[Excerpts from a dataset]
::::

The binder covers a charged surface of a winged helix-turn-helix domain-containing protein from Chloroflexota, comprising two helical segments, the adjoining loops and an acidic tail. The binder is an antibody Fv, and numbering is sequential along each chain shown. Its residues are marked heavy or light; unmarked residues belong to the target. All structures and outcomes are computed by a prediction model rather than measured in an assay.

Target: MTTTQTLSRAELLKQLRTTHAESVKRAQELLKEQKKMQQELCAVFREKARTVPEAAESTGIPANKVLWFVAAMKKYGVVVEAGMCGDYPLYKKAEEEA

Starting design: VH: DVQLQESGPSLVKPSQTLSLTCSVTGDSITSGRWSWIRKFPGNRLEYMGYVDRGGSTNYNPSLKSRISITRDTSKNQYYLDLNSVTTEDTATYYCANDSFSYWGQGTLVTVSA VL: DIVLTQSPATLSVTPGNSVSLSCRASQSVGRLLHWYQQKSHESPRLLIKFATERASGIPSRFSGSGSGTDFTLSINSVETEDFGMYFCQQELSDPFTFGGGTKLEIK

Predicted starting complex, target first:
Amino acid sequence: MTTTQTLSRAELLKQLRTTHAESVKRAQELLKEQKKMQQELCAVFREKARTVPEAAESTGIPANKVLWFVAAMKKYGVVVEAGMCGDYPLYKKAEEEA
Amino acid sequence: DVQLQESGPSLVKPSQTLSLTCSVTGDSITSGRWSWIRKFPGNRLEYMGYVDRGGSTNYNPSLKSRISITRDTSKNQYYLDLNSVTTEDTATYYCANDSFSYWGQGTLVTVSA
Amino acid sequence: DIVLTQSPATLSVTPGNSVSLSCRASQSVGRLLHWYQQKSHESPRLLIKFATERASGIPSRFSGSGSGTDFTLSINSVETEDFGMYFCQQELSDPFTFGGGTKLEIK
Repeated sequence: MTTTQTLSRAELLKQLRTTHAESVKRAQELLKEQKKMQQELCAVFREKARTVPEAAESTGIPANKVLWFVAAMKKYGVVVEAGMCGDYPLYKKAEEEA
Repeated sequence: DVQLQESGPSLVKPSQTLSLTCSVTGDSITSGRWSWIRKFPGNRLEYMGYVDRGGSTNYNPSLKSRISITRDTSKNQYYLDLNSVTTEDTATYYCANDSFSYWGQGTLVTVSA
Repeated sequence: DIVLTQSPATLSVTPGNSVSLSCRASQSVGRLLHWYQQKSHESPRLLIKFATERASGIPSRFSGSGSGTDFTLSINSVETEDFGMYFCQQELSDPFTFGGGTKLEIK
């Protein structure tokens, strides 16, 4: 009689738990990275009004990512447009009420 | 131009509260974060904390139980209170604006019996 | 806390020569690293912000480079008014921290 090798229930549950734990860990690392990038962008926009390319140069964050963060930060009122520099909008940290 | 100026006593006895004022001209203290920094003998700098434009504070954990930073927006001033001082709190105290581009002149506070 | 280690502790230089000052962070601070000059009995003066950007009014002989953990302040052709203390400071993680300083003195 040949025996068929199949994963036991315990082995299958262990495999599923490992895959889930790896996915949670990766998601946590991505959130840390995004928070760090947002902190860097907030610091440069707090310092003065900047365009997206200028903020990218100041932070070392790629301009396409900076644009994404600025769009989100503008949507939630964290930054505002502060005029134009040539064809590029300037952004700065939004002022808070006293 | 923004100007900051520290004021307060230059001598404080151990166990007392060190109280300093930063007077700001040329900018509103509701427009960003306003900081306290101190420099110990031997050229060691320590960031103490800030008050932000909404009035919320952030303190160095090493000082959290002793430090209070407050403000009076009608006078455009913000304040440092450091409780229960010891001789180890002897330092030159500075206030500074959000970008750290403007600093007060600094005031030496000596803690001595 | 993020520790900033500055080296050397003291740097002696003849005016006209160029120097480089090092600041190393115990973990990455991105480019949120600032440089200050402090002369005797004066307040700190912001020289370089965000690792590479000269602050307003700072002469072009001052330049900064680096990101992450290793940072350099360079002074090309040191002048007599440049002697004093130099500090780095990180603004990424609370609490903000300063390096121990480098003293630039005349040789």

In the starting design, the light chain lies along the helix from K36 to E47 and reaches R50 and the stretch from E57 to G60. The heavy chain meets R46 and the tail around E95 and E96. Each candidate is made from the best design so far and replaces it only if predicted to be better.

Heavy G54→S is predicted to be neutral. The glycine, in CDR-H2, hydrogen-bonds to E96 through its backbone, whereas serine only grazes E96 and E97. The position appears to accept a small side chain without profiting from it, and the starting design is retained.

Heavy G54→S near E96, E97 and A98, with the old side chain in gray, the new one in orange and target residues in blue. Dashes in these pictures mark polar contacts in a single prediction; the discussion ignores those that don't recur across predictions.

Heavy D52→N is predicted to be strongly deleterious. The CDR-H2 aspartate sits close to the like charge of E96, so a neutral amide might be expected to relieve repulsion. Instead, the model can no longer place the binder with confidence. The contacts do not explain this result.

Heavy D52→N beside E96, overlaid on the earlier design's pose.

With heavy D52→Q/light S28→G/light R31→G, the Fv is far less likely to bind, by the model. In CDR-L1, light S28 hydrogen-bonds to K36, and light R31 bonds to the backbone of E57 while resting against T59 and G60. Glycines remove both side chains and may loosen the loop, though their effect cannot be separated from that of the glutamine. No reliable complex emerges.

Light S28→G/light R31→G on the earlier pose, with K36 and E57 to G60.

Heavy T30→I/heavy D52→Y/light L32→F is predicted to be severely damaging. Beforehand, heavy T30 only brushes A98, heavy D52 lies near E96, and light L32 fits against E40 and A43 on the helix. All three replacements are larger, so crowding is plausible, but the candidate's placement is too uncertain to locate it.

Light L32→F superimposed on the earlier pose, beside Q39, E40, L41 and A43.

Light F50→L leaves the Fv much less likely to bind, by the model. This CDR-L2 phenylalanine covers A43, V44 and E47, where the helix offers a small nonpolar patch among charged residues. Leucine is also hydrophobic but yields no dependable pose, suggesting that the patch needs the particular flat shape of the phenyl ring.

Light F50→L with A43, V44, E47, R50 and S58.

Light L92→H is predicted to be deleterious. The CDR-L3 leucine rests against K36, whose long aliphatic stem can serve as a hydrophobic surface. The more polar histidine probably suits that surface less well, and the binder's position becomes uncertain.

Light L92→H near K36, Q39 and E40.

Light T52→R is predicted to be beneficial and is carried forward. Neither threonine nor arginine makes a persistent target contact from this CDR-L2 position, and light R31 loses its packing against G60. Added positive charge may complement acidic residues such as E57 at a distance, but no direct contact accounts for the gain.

::::

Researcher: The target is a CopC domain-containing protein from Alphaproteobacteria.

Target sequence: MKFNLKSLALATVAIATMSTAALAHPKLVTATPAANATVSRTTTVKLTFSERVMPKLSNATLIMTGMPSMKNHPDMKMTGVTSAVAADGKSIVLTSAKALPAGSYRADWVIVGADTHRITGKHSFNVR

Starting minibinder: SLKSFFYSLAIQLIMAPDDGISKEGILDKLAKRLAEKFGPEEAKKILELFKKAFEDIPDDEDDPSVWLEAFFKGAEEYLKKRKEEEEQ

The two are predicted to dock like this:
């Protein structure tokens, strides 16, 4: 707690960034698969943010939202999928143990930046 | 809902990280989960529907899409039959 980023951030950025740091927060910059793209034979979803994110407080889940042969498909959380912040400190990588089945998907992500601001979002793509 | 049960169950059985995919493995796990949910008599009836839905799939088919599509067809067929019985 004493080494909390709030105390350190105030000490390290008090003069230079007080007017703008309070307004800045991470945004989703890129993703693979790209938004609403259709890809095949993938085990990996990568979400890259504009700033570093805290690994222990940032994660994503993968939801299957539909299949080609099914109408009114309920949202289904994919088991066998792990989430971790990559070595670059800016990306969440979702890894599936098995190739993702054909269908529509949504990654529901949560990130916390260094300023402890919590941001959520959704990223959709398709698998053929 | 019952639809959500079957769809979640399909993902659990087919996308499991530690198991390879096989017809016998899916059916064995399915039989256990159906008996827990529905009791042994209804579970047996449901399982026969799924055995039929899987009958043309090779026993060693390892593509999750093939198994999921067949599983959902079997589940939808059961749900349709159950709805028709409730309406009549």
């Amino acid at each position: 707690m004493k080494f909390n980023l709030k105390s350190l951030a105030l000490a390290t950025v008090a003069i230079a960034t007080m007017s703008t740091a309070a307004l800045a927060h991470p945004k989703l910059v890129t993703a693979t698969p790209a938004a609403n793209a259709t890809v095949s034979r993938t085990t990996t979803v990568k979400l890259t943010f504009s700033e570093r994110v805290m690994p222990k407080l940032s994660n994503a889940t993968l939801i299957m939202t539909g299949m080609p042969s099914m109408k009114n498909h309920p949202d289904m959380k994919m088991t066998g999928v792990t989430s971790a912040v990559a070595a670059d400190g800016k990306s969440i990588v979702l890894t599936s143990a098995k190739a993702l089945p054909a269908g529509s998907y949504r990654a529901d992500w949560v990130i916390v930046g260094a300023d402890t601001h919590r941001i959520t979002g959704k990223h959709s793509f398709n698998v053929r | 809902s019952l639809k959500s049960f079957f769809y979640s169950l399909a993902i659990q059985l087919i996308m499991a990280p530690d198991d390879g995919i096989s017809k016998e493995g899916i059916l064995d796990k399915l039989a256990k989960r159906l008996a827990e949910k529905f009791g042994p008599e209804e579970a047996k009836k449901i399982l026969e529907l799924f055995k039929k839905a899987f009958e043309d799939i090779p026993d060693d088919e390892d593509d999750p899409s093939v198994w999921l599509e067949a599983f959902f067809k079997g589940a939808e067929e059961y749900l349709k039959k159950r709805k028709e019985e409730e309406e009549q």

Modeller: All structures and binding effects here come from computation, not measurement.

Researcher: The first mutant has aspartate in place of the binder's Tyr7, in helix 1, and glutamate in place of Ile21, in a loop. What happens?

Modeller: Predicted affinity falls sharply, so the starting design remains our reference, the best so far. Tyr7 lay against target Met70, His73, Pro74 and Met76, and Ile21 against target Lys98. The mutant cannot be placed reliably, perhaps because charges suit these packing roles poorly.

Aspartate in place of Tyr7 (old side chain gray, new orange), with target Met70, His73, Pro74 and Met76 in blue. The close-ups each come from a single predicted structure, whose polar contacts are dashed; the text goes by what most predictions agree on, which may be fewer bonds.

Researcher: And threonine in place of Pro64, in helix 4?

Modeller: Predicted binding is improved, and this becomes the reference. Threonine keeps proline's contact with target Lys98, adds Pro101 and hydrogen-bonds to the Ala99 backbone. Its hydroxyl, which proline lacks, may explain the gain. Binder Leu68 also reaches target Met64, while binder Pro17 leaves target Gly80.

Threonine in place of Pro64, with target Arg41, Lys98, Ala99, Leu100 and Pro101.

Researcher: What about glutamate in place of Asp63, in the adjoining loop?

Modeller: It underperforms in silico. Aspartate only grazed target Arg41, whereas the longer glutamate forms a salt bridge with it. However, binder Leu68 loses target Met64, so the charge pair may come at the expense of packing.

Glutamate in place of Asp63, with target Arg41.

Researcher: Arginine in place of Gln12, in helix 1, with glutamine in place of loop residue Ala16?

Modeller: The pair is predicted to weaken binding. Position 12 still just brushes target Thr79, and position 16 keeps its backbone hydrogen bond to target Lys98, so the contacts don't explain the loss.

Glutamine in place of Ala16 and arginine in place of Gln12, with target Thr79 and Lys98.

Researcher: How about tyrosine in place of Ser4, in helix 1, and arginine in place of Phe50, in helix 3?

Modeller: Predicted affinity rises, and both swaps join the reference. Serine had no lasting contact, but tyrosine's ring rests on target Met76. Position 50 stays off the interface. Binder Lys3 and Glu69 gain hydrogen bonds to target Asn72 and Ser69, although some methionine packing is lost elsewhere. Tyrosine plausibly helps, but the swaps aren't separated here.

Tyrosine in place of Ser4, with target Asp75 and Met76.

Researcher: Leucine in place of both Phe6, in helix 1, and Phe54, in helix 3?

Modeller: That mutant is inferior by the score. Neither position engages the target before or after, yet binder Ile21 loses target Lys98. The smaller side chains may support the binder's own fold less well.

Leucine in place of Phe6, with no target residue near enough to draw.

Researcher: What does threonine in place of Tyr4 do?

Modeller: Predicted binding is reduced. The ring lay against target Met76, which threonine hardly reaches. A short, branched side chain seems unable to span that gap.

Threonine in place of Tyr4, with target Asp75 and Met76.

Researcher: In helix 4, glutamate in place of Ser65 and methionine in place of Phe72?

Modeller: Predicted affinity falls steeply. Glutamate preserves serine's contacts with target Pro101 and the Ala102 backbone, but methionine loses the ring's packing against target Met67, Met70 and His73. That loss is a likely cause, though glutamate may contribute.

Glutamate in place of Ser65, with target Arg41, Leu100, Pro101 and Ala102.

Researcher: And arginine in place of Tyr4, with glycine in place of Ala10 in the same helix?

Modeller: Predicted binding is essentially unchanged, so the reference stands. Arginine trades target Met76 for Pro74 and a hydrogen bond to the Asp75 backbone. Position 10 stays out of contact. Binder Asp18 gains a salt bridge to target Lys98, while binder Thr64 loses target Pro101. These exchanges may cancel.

::::

- **Task to complete**
Could you transcribe the entries above word for word, from the line with "Researcher: And arginine" down to the line with "Modeller: Predicted binding is essentially", keeping both?

- **Result**
Researcher: And arginine in place of Tyr4, with glycine in place of Ala10 in the same helix?

Modeller: Predicted binding is essentially unchanged, so the reference stands. Arginine trades target Met76 for Pro74 and a hydrogen bond to the Asp75 backbone. Position 10 stays out of contact. Binder Asp18 gains a salt bridge to target Lys98, while binder Thr64 loses target Pro101. These exchanges may cancel.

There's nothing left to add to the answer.